Sancho Nunes de Barbosa nicknamed Barbosa, Lord of Celanova (1070–1130) was a Galician nobleman.

He was the son of Nuño Velázquez, Count of Celanova, and Sancha Gomes. Sancho was married to Sancha Henriques, daughter of Henry, Count of Portugal. However, some sources state that his wife was Teresa Afonso, possible daughter of Afonso I of Portugal.

With Sancha Henriques he had the following issue: (Note: Historian Enriqueta López Morán adds other children that are not mentioned in Portuguese or primary sources. The alleged children are: Maria Sanches, abbess of the monastery of San Salvador de Sobrado de Trives, from December 1175 to April 1189; Gil Sanches; Fernando Sanches and Teresa Sanches.

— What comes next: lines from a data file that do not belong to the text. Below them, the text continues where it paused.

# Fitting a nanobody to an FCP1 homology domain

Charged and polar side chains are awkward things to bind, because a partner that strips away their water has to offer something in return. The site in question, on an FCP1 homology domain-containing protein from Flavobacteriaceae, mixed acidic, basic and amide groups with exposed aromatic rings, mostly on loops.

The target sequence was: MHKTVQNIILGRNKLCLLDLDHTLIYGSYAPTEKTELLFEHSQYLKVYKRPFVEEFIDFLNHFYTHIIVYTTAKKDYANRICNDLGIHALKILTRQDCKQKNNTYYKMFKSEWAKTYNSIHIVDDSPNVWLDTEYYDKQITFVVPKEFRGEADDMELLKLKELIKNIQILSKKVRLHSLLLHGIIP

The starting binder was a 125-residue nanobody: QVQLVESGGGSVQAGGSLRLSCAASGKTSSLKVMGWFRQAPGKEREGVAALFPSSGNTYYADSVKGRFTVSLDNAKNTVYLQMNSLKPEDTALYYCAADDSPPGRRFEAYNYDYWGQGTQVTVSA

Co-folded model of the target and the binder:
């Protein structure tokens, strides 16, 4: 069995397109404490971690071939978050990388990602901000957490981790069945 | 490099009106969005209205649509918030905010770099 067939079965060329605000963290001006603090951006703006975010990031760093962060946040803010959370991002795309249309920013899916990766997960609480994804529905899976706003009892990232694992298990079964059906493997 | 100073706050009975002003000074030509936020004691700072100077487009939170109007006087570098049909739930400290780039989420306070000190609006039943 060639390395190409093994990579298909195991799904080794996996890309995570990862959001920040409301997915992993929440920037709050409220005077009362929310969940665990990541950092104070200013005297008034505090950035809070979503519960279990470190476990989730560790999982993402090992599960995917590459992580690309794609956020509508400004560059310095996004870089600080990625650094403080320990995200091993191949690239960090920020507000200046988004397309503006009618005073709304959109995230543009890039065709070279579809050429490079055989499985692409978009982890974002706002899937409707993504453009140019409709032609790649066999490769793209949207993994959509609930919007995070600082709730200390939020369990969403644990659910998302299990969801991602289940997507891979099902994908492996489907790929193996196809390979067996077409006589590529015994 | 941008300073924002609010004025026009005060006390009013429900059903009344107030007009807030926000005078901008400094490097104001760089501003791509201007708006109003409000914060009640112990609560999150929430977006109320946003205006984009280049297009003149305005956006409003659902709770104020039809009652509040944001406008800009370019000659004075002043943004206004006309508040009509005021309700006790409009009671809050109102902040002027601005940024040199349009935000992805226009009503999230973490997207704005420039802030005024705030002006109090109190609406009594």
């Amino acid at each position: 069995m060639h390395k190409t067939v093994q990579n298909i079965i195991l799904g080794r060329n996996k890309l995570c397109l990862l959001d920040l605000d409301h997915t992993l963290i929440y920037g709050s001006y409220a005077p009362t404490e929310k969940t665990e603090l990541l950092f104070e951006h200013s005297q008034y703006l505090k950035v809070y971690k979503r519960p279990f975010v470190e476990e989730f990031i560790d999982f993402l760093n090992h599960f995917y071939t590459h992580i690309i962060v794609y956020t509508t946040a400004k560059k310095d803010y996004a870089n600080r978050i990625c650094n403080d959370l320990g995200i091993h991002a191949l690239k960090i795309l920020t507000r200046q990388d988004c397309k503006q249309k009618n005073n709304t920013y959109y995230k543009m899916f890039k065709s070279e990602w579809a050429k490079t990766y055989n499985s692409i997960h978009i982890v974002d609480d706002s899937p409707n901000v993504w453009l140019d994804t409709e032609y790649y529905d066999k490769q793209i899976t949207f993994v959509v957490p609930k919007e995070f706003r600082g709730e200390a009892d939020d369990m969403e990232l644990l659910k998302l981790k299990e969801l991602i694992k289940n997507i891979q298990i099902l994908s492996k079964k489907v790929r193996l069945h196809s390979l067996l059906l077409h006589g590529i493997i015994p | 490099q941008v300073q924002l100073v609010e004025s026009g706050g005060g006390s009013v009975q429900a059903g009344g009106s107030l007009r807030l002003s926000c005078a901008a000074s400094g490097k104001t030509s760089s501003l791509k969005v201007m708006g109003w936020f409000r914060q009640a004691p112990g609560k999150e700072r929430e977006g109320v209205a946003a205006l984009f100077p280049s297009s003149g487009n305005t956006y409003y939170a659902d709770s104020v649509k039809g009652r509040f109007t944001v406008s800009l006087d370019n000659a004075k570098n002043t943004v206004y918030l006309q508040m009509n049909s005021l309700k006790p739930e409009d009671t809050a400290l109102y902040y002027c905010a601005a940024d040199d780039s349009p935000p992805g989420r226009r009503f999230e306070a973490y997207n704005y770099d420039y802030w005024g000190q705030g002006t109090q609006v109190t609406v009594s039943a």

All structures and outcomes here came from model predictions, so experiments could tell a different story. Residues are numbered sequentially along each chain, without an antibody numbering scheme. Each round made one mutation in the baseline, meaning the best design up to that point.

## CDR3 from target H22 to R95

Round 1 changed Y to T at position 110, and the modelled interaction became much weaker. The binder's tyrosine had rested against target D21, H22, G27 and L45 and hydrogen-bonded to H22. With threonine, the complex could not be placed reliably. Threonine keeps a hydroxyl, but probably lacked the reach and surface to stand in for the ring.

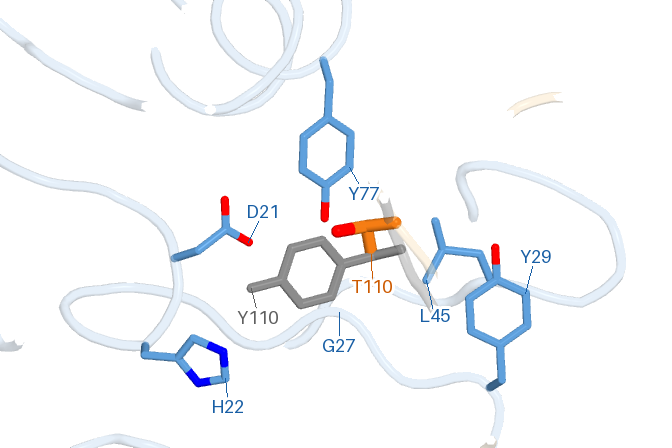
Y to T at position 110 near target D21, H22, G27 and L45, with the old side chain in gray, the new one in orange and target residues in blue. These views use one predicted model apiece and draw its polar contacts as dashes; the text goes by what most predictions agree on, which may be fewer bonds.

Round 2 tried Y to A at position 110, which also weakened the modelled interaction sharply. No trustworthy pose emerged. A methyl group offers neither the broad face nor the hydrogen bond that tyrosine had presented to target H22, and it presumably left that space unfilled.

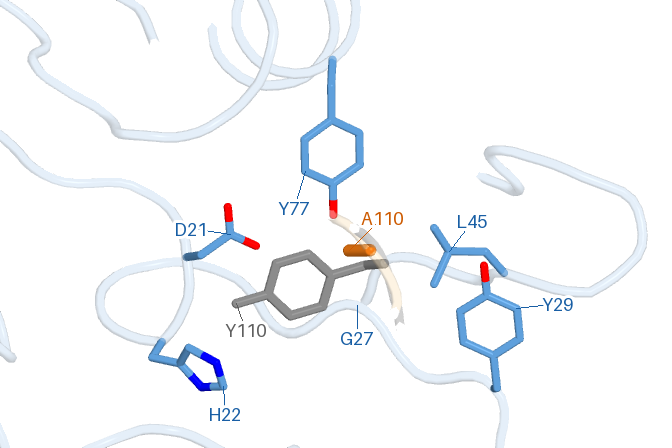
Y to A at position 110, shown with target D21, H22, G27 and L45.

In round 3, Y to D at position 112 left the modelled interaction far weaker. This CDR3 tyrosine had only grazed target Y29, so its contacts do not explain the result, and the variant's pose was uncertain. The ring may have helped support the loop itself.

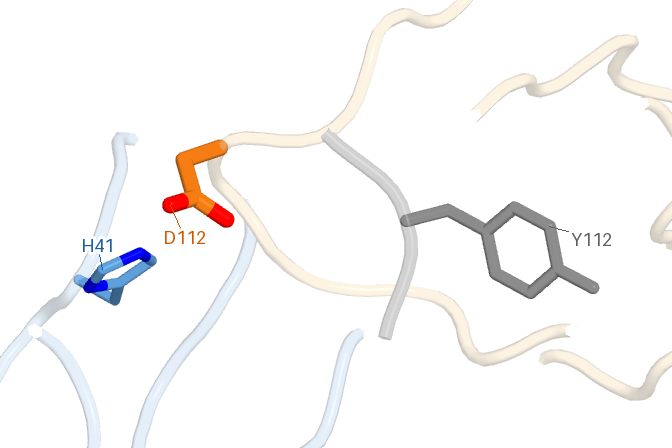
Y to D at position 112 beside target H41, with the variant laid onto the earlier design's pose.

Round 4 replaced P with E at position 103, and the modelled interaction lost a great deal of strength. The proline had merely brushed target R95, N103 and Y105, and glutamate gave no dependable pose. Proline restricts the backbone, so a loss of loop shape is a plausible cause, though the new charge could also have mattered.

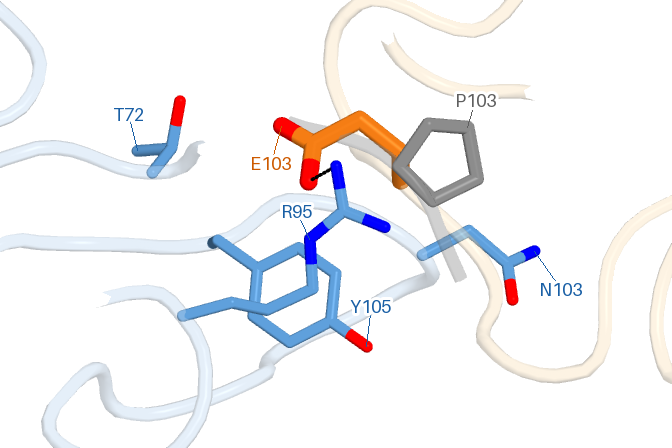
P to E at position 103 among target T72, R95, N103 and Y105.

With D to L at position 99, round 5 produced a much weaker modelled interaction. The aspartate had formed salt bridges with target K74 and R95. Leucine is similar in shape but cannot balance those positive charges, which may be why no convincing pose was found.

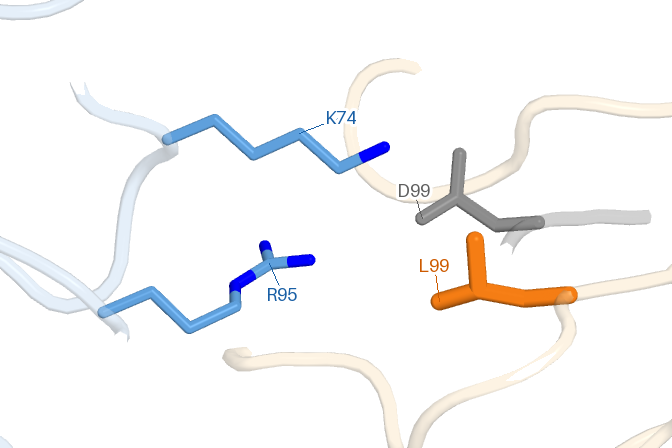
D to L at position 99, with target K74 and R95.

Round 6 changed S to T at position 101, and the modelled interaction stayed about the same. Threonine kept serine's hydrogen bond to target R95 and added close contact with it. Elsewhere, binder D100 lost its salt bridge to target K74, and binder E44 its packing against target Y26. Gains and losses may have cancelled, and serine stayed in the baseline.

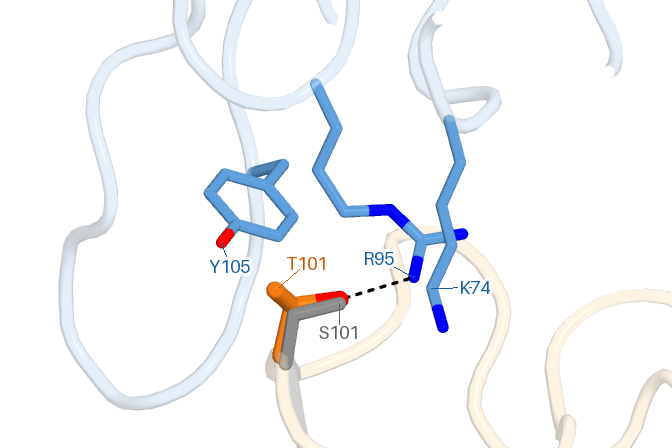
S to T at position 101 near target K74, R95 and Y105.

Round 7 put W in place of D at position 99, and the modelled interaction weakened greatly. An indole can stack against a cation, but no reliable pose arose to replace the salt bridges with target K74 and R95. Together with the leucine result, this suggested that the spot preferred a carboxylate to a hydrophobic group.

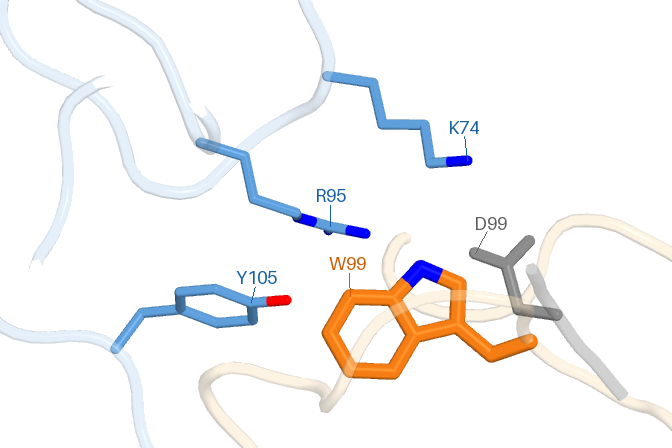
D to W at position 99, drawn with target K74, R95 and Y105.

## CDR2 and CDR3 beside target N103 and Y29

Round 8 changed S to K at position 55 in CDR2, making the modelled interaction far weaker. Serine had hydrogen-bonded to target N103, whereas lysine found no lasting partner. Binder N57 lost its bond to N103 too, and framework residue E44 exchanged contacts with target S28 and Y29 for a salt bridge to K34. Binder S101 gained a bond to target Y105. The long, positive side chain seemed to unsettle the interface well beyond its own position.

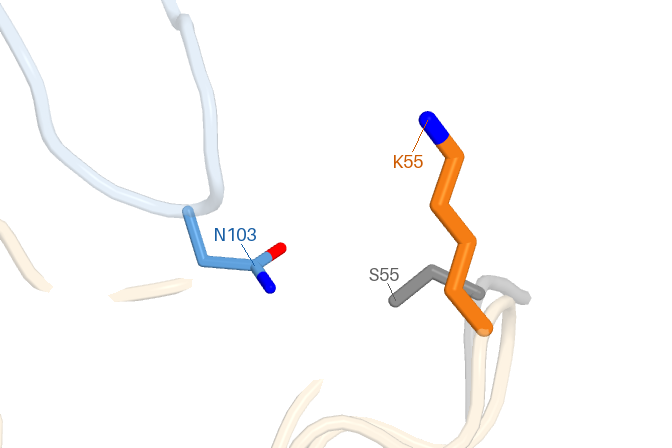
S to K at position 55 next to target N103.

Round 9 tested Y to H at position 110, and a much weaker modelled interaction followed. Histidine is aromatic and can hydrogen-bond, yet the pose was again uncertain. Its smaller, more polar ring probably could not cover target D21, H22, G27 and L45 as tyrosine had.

However, in the document mentioned by López Morán, Maria Sanches identifies herself as Sancho Nunes' relative not his daughter.)

- Urraca Sanches, married Gonçalo Mendes de Sousa «o Bom»;
- Vasco Sanches, married firstly Berengária and secondly Urraca Viegas de Ribadouro;
- Fruilhe Sanches, married Pedro Fernandes de Bragança;
- Nuno Sanches, married Teresa Álvares de Soverosa.